The mother’s stroke is not an abstract risk. Healthcare and housing are already the two largest categories of American consumer spending, with housing at $3,909.2 billion and healthcare at $3,701.9 billion in January 2026, and both have grown steadily over the past year. For a couple where one spouse has serious medical needs, the financial pressure is real regardless of income.
The national savings rate tells the broader story. Americans saved just 4.0% of disposable personal income in the fourth quarter of 2025, down from 6.2% in early 2024. High earners saving nothing are not an anomaly. They are part of a pattern where income growth gets absorbed by spending growth rather than building any cushion.
What the Parents Should Do Right Now
- Maximize the super catch-up immediately. If the father is between 60 and 63, he can contribute the maximum 401(k) amount plus the super catch-up to a 401(k) in 2026. This provision is specifically designed for people in his situation. Every year he does not use it, it is gone.
- Add an IRA contribution. An IRA contribution stacks on top of the 401(k) limits, for a total tax-advantaged contribution that the IRS publishes each year. On a six-figure salary, that is aggressive but achievable.
- Do not claim Social Security before 67. With no savings buffer, locking in a permanently reduced benefit at 62 trades long-term income security for short-term convenience. The SSA’s own estimator can show the exact benefit difference for any individual. The difference in lifetime income between those three claiming ages, given no other savings, can run into hundreds of thousands of dollars.
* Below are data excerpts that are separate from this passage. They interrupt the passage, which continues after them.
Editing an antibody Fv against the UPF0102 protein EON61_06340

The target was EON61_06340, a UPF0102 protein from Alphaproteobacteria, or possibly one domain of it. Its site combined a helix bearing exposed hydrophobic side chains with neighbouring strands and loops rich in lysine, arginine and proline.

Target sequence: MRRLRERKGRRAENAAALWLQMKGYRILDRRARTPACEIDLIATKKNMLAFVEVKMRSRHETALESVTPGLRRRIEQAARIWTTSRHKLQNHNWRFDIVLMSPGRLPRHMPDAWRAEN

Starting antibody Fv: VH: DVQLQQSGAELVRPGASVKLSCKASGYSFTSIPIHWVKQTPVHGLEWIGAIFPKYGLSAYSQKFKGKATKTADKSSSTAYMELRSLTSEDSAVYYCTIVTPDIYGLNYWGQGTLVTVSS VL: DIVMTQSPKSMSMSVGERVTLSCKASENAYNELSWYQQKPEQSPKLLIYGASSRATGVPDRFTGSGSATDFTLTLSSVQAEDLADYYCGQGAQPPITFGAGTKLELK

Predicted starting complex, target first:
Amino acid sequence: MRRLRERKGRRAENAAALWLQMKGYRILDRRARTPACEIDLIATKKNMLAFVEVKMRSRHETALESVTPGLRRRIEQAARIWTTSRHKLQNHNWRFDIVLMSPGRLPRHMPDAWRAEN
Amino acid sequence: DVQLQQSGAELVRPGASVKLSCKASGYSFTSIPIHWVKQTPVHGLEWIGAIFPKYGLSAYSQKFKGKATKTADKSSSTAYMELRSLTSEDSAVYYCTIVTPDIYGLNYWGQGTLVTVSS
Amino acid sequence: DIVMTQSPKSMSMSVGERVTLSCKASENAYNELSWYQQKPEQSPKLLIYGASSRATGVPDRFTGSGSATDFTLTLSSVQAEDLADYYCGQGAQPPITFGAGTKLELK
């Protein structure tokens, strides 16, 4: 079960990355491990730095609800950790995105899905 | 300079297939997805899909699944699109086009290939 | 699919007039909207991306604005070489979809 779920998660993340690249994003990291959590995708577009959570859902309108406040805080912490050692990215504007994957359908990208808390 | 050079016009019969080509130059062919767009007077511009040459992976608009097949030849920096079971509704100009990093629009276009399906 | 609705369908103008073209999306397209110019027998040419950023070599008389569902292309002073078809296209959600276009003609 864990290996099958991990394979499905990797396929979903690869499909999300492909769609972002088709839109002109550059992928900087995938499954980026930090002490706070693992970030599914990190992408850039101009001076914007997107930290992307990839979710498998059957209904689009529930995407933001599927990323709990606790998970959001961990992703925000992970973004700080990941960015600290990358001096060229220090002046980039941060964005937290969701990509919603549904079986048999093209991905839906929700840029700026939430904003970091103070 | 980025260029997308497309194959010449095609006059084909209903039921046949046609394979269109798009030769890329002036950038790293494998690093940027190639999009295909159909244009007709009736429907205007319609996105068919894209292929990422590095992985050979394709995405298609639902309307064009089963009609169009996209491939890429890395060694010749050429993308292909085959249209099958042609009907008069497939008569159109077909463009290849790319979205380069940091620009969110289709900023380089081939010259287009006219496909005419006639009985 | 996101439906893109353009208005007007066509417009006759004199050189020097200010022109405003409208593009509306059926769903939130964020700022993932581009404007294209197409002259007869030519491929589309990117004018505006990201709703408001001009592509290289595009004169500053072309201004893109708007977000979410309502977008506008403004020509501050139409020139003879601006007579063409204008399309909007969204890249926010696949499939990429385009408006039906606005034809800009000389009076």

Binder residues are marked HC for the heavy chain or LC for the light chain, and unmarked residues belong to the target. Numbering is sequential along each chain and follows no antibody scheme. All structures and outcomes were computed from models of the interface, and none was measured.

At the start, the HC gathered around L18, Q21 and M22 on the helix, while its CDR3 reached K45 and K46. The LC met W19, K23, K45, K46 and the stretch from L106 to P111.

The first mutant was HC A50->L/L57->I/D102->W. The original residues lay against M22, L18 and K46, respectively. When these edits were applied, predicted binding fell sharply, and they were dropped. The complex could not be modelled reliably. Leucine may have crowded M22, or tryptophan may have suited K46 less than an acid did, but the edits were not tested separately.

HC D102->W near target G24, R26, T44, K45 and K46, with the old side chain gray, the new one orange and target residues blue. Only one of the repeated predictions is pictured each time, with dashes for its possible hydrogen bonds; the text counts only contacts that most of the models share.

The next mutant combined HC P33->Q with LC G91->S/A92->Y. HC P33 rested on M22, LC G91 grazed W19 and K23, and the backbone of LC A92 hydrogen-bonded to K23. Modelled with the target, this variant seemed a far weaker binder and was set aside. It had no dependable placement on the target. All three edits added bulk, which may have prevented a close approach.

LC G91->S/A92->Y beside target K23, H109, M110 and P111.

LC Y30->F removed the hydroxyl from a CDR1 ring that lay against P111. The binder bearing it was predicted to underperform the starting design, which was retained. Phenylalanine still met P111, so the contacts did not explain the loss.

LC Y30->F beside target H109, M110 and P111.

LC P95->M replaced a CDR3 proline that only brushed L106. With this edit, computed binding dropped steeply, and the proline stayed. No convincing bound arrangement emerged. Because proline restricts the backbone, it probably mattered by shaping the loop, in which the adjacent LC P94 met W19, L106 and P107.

- Cut lifestyle spending to match the savings target. A six-figure earner who maximizes 401(k) and IRA contributions is directing a large portion of gross income into savings. That requires real cuts to discretionary spending, not incremental adjustments. Housing costs, dining, travel, and subscriptions are the categories where high earners typically have the most room to reduce.
- Use the SSA’s online estimator at SSA.gov to model actual benefit amounts at 62, 67, and 70 based on the father’s real earnings history. The difference in lifetime income between those three scenarios, given no other savings, can run into hundreds of thousands of dollars over a retirement spanning decades.
Ramsey was right that B owes her parents nothing. But the parents still have the tools to avoid needing her help, if they use the next five years with discipline.